Exercise aim
Copy, word for word, each line of the data below from the first through the line containing "This is the", and stop there.
==== Data for this exercise
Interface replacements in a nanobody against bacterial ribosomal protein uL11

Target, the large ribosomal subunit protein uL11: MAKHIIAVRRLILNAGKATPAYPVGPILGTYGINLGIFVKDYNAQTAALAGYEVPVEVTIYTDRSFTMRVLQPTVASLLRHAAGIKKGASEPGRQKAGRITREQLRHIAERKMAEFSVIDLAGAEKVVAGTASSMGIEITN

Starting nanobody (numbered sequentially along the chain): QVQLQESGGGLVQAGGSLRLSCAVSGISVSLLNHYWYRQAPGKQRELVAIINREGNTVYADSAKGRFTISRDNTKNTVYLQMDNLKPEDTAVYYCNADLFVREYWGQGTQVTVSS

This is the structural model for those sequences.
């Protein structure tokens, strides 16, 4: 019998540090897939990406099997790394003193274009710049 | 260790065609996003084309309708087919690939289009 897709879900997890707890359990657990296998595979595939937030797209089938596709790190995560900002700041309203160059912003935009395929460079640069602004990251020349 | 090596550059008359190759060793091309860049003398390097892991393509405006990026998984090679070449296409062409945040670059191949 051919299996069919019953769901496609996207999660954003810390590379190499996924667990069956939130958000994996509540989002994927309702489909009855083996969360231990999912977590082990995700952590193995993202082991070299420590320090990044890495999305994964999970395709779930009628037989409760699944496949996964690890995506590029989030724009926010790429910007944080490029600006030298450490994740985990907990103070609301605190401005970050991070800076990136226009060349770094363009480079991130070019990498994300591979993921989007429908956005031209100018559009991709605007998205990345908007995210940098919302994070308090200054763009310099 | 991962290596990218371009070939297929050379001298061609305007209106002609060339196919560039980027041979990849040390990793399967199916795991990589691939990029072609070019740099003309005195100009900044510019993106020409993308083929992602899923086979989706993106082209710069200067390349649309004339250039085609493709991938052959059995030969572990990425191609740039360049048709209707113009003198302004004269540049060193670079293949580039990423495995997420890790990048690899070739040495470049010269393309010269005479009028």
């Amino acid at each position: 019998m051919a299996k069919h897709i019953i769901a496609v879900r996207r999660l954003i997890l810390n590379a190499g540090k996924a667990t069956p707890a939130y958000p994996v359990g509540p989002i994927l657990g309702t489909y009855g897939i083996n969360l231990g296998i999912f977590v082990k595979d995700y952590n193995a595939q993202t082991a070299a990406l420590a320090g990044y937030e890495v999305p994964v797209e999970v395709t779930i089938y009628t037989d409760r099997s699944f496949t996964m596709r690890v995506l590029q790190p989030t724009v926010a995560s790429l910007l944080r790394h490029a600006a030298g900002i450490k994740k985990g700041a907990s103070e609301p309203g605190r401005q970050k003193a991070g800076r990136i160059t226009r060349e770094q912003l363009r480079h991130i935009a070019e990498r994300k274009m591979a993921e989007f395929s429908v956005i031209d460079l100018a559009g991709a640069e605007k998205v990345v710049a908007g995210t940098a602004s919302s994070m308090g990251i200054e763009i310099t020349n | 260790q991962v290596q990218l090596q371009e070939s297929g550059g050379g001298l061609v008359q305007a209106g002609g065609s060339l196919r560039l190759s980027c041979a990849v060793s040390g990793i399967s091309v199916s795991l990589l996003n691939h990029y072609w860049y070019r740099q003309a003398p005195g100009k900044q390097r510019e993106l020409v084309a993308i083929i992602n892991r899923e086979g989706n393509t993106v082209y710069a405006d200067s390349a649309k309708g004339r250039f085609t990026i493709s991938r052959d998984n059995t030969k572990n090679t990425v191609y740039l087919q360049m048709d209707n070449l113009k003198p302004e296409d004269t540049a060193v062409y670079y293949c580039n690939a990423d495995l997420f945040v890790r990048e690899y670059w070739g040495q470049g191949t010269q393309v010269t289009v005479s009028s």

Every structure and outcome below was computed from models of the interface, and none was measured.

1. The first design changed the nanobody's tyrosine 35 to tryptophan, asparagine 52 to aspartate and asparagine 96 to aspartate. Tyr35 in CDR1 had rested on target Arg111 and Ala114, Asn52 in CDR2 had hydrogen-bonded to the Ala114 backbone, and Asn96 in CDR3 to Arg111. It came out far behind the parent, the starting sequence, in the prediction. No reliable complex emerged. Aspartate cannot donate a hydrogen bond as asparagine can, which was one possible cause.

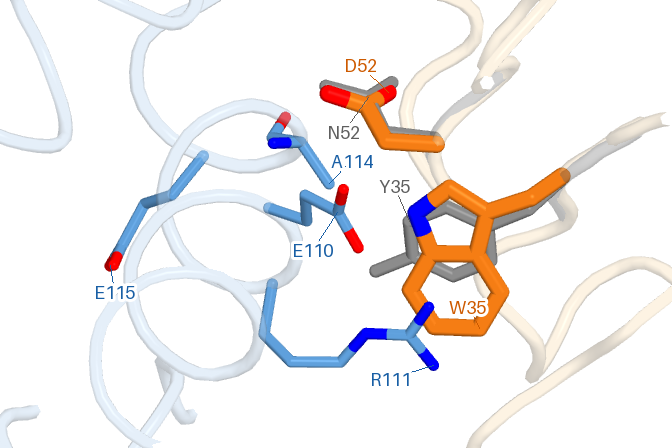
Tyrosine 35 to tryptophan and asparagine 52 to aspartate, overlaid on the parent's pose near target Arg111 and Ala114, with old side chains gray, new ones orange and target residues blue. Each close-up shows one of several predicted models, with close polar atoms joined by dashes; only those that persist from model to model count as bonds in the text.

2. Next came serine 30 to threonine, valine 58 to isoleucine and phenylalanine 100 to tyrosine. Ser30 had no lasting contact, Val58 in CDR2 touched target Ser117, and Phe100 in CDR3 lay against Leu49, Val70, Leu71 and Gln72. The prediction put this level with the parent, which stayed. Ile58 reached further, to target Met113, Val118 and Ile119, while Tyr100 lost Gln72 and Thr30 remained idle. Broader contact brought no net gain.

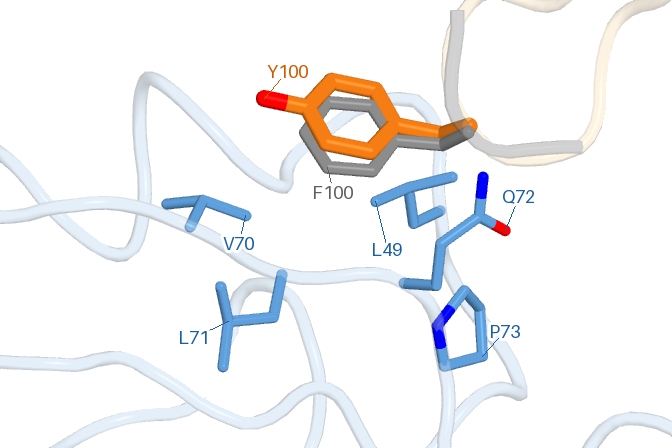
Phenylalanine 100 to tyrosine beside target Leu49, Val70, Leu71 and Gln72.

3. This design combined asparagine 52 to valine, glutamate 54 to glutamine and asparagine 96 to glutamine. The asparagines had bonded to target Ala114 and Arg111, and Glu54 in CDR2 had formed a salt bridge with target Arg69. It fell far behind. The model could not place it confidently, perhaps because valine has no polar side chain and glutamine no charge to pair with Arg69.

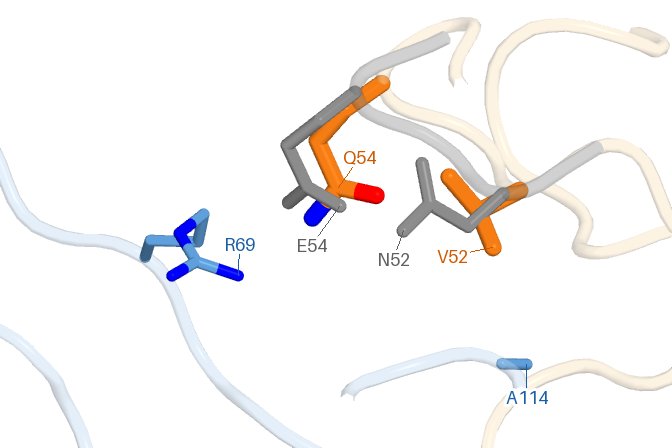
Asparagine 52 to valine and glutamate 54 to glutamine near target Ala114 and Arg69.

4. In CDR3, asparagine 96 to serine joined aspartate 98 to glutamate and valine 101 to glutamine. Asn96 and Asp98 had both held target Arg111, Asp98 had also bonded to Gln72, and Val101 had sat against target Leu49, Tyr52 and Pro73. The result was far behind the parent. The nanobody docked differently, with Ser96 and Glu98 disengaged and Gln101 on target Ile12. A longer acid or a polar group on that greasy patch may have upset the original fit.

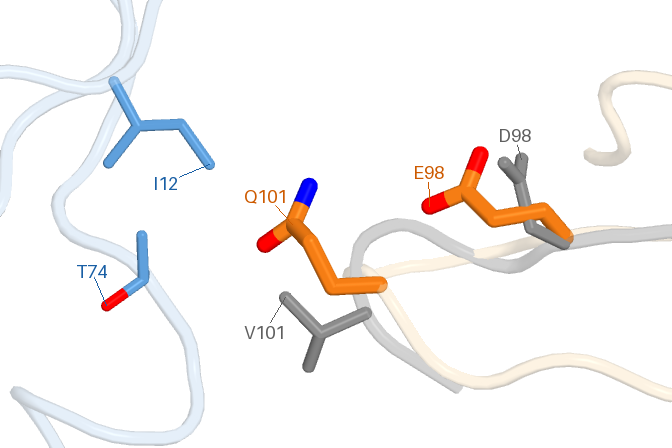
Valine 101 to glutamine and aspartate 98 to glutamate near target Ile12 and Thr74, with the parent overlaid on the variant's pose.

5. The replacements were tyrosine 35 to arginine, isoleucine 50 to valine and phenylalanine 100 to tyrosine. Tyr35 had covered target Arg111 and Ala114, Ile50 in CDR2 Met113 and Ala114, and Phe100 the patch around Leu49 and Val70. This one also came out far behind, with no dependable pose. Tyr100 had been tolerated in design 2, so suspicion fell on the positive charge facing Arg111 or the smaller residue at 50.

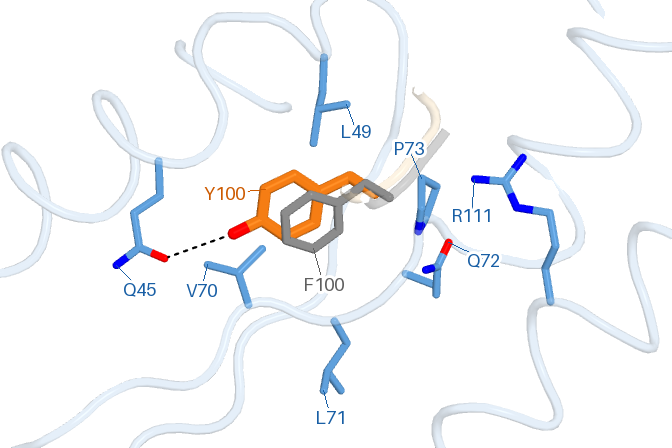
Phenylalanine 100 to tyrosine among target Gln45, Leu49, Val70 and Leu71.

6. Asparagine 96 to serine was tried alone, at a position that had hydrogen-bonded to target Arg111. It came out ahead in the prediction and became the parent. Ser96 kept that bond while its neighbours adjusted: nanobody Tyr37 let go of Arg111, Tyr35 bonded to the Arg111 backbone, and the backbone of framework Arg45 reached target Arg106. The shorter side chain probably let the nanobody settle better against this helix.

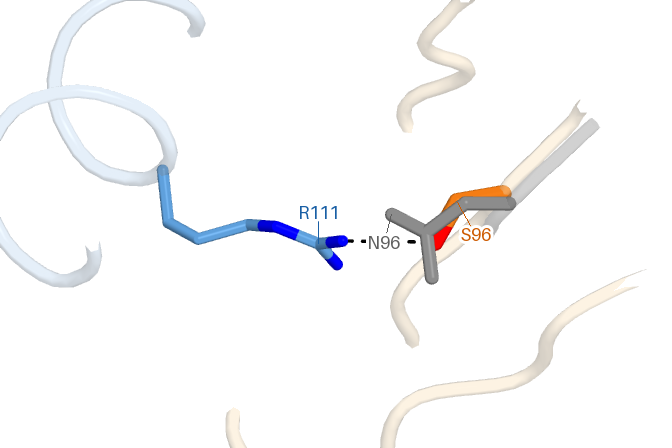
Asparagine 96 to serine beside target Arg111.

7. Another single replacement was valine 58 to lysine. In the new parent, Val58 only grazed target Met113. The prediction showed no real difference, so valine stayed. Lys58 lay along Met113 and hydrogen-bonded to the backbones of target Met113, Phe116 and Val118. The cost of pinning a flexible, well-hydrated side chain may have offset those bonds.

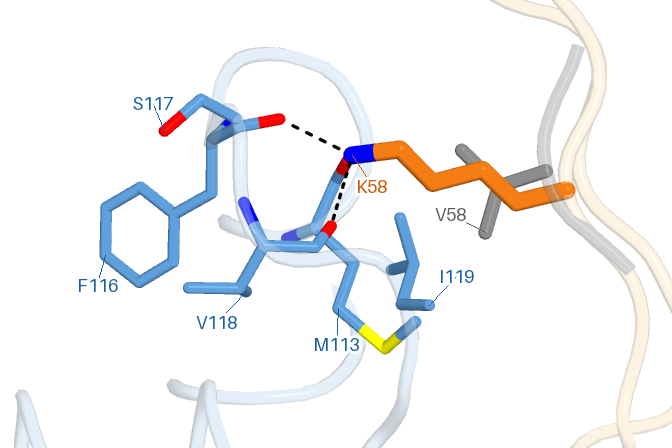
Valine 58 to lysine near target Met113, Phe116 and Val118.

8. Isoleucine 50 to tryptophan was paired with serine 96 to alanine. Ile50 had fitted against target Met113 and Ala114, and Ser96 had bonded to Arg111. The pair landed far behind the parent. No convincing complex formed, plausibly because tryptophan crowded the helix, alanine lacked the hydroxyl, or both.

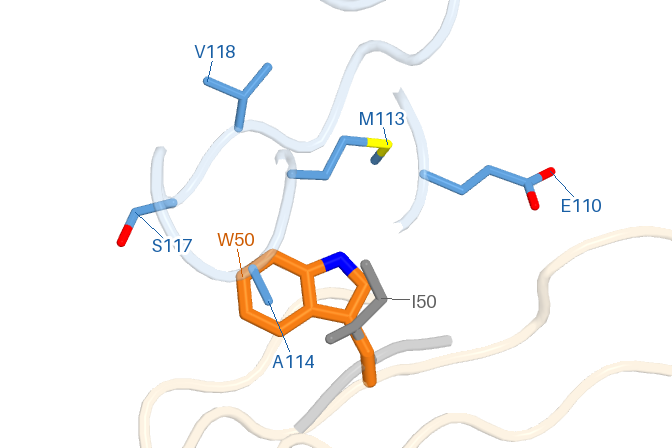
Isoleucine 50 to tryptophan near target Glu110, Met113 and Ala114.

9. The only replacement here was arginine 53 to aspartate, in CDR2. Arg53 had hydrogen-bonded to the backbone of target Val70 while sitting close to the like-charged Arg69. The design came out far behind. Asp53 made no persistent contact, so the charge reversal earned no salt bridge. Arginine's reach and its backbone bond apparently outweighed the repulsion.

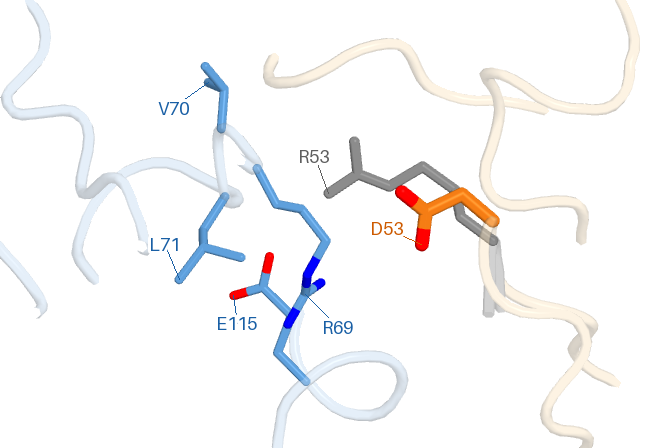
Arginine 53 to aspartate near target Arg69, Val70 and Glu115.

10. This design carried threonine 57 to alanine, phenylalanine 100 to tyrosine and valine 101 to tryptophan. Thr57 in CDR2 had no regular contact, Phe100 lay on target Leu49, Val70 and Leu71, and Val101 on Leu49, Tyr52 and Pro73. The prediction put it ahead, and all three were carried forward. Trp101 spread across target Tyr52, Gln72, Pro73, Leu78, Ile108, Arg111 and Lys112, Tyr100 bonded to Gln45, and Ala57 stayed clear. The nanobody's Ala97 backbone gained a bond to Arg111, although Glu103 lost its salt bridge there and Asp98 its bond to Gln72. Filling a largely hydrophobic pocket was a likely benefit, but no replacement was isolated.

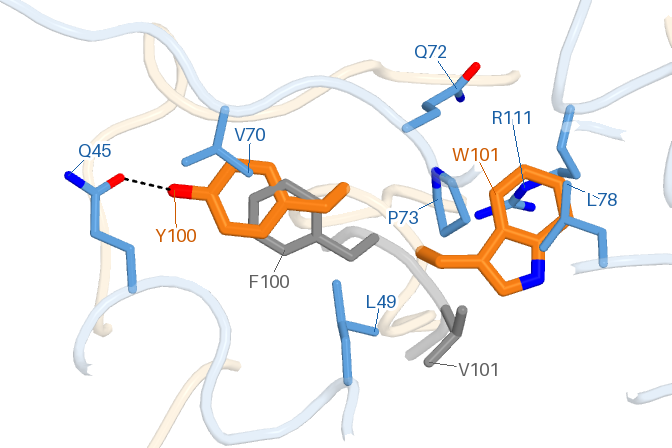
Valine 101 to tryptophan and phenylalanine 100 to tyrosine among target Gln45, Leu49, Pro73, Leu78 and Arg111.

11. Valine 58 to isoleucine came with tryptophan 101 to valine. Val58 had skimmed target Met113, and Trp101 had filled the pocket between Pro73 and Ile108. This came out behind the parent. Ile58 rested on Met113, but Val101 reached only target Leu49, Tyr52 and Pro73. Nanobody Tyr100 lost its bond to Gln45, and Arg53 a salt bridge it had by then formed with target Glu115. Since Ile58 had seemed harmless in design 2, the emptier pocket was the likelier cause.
========
Exercise solution
Interface replacements in a nanobody against bacterial ribosomal protein uL11

Target, the large ribosomal subunit protein uL11: MAKHIIAVRRLILNAGKATPAYPVGPILGTYGINLGIFVKDYNAQTAALAGYEVPVEVTIYTDRSFTMRVLQPTVASLLRHAAGIKKGASEPGRQKAGRITREQLRHIAERKMAEFSVIDLAGAEKVVAGTASSMGIEITN

Starting nanobody (numbered sequentially along the chain): QVQLQESGGGLVQAGGSLRLSCAVSGISVSLLNHYWYRQAPGKQRELVAIINREGNTVYADSAKGRFTISRDNTKNTVYLQMDNLKPEDTAVYYCNADLFVREYWGQGTQVTVSS

This is the structural model for those sequences.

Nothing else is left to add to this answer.